Task instructions: Your answer should hold exactly the lines from the one with "L103W beside target" through the last line of the material below, nothing before and nothing extra.

Records shown:
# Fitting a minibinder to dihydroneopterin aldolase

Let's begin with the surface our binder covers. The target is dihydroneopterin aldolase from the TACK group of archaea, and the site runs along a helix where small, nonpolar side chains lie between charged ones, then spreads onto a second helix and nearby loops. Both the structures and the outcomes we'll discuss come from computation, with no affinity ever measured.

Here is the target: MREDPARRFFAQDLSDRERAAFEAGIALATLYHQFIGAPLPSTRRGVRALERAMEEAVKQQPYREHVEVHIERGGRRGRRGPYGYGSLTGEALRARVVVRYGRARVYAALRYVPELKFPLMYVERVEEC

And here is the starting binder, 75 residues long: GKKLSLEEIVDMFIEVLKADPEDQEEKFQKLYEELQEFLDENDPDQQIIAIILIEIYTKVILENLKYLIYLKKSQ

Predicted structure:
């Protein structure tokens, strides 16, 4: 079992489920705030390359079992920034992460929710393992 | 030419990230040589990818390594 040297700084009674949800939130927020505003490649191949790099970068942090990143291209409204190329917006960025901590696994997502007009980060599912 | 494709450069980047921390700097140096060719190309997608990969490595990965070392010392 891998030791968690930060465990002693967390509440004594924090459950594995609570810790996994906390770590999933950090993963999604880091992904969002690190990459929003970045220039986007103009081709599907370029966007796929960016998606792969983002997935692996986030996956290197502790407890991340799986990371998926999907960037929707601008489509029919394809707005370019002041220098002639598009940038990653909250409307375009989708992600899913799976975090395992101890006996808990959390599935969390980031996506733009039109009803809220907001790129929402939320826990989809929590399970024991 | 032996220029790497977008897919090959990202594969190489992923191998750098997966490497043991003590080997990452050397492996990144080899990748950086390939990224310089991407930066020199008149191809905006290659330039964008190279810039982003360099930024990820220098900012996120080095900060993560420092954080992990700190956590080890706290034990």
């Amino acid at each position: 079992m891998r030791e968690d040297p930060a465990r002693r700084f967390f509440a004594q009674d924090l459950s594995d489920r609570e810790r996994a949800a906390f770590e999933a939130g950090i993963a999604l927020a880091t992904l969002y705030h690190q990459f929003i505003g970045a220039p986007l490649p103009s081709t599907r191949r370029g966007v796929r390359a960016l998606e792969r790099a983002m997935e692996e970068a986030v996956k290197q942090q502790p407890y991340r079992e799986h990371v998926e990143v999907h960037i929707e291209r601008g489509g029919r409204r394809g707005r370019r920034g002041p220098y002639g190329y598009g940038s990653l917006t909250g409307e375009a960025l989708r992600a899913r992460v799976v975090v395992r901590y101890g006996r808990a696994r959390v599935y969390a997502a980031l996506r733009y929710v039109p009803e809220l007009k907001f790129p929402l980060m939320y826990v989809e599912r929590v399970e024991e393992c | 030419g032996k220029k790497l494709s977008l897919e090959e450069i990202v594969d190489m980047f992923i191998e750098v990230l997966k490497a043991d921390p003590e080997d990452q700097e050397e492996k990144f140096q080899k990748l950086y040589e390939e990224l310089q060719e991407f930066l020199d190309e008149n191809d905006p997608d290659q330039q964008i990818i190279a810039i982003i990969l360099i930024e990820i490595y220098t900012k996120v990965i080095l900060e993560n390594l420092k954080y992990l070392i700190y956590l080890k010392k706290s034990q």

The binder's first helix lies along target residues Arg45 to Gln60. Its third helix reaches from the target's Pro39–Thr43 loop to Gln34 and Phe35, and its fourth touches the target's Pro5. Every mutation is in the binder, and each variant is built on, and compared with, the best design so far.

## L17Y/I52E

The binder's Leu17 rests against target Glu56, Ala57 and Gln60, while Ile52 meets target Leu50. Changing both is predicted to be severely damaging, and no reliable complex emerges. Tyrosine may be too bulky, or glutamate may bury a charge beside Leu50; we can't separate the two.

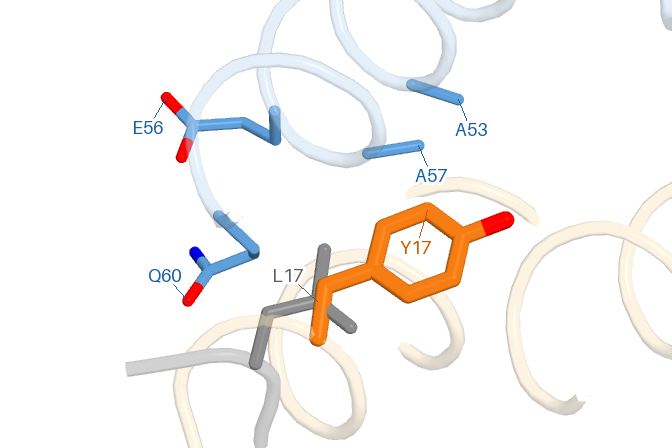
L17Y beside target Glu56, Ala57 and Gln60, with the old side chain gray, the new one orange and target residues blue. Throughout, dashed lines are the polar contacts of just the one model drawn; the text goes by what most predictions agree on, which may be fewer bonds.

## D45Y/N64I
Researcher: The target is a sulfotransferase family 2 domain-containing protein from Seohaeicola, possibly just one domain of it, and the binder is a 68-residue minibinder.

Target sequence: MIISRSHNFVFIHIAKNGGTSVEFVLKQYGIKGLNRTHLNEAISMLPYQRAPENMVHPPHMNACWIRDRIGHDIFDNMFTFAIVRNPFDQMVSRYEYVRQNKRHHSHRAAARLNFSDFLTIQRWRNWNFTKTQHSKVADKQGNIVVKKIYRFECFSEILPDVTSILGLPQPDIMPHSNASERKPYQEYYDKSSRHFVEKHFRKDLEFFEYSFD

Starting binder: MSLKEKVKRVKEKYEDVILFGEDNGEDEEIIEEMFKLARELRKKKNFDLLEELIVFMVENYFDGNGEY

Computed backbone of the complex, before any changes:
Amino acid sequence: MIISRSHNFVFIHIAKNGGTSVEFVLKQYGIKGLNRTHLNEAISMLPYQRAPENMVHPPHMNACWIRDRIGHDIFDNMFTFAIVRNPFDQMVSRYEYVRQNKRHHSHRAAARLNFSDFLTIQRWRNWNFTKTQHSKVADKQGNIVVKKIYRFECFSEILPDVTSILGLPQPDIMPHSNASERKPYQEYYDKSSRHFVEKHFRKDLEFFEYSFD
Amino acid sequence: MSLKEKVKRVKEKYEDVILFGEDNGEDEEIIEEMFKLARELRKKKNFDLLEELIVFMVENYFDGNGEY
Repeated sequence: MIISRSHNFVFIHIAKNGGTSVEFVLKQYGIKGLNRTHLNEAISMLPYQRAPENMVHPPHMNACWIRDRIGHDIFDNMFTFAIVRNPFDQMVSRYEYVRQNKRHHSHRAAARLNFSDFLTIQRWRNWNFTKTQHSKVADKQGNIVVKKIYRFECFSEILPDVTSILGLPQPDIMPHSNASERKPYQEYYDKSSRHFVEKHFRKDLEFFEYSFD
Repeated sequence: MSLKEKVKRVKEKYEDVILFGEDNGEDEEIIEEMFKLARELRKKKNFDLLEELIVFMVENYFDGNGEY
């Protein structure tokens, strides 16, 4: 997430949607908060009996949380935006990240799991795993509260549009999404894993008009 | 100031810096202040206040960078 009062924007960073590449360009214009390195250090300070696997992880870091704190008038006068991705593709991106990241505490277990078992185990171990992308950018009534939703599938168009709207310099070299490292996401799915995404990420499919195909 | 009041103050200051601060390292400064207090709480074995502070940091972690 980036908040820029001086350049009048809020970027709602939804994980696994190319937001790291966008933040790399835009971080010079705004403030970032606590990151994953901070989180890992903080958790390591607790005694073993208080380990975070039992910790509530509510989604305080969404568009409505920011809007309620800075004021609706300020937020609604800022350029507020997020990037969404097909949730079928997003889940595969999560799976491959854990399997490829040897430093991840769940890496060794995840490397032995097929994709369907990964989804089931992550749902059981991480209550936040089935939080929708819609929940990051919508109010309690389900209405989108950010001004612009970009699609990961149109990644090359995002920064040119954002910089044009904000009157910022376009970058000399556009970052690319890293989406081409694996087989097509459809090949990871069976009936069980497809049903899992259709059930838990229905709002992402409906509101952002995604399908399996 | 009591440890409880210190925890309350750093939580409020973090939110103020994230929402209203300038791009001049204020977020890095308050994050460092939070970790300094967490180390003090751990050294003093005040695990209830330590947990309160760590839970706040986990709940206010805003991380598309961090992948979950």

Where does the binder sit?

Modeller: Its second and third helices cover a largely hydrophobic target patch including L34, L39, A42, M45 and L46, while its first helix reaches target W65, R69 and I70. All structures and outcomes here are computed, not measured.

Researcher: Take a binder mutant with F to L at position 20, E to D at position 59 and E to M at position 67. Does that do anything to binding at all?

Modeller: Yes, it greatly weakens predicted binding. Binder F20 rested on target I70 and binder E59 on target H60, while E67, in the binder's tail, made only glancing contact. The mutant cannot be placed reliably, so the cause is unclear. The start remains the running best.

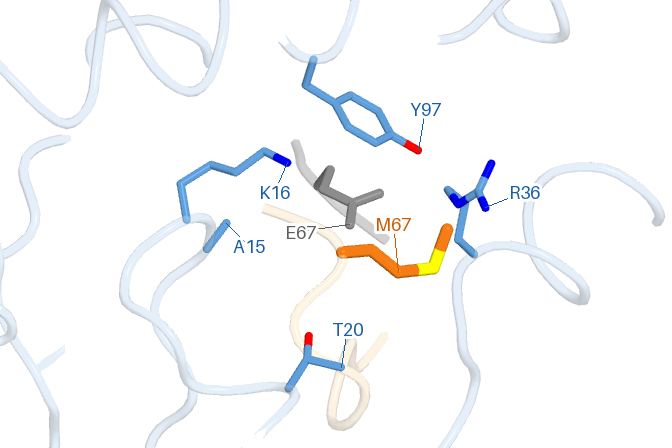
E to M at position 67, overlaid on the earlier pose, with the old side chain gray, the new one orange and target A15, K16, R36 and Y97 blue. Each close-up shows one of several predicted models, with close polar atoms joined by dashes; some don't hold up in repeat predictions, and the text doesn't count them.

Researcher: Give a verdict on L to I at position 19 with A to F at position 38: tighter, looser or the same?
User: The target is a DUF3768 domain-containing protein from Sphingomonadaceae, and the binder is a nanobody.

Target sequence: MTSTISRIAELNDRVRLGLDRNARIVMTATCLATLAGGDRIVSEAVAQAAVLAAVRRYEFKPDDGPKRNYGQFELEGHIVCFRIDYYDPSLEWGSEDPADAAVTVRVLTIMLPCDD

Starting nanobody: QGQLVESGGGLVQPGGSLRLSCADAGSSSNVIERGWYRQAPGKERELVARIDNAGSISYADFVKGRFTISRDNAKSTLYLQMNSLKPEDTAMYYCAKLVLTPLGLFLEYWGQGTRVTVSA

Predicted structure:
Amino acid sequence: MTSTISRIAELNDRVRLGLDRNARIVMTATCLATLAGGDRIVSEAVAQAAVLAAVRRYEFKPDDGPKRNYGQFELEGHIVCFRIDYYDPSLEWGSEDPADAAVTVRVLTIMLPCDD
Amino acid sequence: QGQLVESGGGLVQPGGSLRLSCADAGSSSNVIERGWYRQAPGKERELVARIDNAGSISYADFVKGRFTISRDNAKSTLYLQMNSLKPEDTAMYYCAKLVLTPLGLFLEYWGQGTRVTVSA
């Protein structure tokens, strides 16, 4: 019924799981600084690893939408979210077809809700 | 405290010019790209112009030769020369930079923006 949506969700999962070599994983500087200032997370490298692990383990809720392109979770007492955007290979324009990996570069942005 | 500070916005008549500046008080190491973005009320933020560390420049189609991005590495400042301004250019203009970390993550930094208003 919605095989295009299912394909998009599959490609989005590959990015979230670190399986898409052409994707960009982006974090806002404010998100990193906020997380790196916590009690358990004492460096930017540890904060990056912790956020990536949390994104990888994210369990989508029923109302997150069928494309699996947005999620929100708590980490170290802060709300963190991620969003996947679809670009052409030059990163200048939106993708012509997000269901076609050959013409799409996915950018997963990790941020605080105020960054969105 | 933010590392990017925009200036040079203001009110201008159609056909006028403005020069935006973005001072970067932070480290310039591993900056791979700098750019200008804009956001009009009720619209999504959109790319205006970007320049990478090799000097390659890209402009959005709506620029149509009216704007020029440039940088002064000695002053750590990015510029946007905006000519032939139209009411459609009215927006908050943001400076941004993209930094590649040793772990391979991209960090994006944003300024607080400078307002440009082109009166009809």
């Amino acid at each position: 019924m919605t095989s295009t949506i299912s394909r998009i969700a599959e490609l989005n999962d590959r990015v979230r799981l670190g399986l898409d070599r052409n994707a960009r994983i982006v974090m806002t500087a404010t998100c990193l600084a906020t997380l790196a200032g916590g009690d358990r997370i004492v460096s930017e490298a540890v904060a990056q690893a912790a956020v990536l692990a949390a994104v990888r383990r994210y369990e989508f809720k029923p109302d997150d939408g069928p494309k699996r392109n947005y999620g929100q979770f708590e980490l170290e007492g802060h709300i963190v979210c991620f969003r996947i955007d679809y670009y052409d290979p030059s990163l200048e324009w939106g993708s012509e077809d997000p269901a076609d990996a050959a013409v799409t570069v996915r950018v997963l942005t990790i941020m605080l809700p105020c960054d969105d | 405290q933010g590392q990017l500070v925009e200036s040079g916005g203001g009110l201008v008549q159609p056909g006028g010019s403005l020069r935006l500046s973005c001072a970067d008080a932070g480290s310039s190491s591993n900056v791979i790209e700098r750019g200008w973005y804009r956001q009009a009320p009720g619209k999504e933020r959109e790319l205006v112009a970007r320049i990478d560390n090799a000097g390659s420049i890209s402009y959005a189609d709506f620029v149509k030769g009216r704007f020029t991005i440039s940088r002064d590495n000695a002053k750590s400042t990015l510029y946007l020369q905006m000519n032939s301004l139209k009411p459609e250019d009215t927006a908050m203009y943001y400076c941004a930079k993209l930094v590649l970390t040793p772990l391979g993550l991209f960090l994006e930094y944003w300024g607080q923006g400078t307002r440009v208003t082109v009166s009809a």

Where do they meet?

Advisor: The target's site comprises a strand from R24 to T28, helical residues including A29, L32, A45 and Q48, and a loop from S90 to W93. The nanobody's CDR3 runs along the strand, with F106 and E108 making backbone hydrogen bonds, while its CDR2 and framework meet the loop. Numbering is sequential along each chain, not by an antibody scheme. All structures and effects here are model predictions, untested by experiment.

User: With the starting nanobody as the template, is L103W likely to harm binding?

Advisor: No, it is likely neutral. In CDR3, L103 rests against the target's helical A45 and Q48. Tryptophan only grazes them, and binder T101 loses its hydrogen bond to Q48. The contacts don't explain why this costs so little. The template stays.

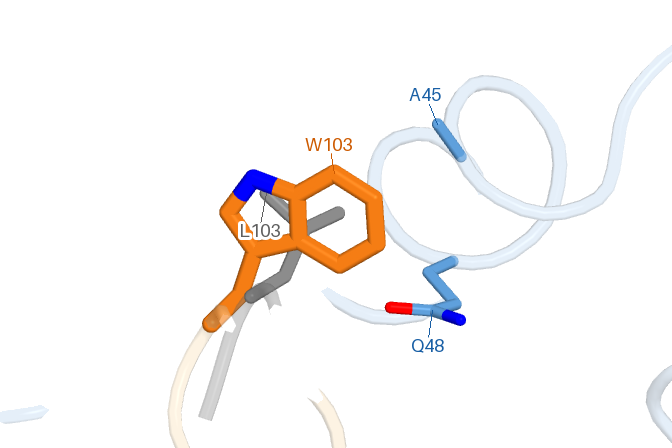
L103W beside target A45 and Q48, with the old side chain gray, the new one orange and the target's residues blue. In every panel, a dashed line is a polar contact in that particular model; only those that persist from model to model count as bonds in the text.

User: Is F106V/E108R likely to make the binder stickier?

Your response:
L103W beside target A45 and Q48, with the old side chain gray, the new one orange and the target's residues blue. In every panel, a dashed line is a polar contact in that particular model; only those that persist from model to model count as bonds in the text.

User: Is F106V/E108R likely to make the binder stickier?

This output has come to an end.